A few years later, one of my coworkers at Berkeley Systems Software was working toward her passion to become a professional dancer. She teamed up with a UCB physics professor and her dance mentor to choreograph an illustration of superconductivity. Their project went on tour and was featured in a PBS Nova documentary featuring both the physics concepts and the value of interdisciplinary collaboration to break new ground. The relevance to my story is that her interdisciplinary success and a mispronunciation of her name introduced me to properties of the vesica pisicus and led me to replace the helical rods in my models with sheets of nickel cut into lens shaped sections sections bent in a single dimension so that they could be soldered at perpendicular edges.
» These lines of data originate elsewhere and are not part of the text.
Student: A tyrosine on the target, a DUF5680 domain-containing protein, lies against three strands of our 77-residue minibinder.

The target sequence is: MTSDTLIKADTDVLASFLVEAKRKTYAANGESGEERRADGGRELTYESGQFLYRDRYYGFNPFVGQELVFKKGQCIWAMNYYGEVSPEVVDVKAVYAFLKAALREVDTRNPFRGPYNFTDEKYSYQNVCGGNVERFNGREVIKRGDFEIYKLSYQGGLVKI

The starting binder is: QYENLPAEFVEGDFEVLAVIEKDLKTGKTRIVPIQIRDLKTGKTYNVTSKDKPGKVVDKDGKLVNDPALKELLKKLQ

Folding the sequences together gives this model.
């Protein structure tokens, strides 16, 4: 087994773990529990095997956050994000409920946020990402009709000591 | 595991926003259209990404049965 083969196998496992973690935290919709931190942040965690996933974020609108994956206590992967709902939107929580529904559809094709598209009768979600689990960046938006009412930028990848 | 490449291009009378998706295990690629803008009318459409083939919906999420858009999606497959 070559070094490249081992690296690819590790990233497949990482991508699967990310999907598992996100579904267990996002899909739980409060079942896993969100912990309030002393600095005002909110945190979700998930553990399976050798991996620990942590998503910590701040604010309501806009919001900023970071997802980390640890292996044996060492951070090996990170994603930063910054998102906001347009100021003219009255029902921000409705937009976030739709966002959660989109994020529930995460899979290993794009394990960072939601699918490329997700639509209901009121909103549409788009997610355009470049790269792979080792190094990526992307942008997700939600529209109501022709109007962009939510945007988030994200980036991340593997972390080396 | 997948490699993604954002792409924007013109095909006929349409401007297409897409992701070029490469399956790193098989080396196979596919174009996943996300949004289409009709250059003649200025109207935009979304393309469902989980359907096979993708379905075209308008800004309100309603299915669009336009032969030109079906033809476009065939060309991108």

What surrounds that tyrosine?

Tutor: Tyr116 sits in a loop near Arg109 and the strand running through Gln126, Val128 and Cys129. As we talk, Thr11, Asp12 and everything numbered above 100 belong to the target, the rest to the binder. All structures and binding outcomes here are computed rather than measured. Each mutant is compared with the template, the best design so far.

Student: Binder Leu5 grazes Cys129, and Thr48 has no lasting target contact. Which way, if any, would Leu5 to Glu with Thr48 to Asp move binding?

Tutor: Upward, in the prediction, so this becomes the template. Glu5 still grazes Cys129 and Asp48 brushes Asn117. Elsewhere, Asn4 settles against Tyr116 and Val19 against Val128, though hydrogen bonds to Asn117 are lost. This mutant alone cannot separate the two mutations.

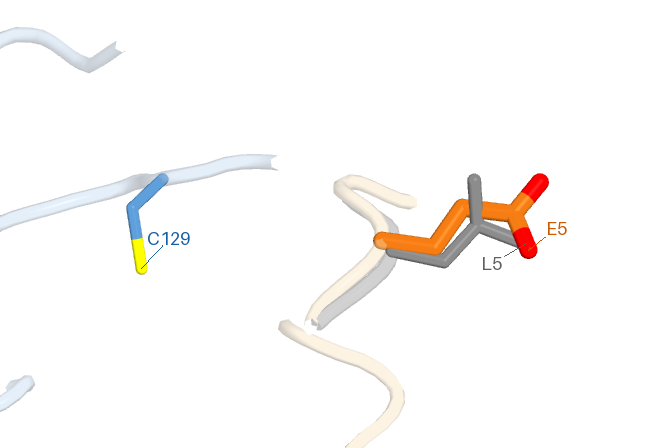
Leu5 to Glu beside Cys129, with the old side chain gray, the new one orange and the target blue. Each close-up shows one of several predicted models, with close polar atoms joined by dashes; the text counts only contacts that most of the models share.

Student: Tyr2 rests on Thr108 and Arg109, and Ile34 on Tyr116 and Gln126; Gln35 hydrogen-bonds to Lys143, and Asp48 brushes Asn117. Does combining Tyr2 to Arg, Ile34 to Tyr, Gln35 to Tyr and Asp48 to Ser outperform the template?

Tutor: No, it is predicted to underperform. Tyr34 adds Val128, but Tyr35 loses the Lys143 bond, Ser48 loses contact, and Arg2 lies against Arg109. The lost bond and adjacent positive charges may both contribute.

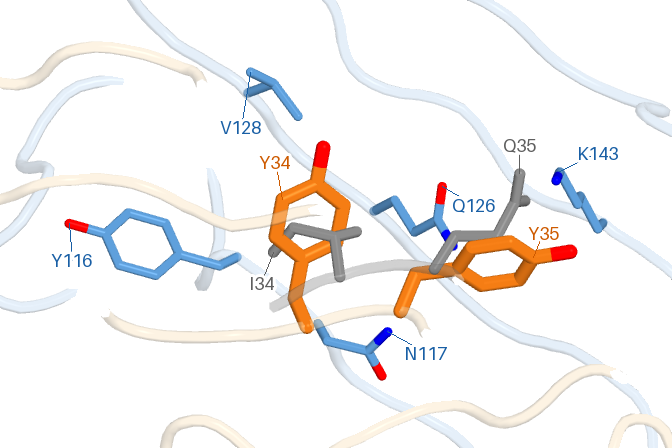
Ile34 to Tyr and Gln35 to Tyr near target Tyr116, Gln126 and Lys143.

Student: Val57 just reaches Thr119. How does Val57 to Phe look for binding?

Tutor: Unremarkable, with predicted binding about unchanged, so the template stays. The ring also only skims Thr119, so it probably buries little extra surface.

The resulting sculpture immediately draws the eye to the 2D sine and cosine components of this 3D object. Upon closer inspection, it surprises people to see that this unusual shape will roll freely across a flat desk. This realization emphasizes that its edge forms a spring-like helix and that the shape of the familiar 2D waves derive entirely from the circular shape in the third dimension that gets lost when projected in 2D across the circle’s axis. Conversely, a 2D projection looking down this axis hides the wave and only shows the circle.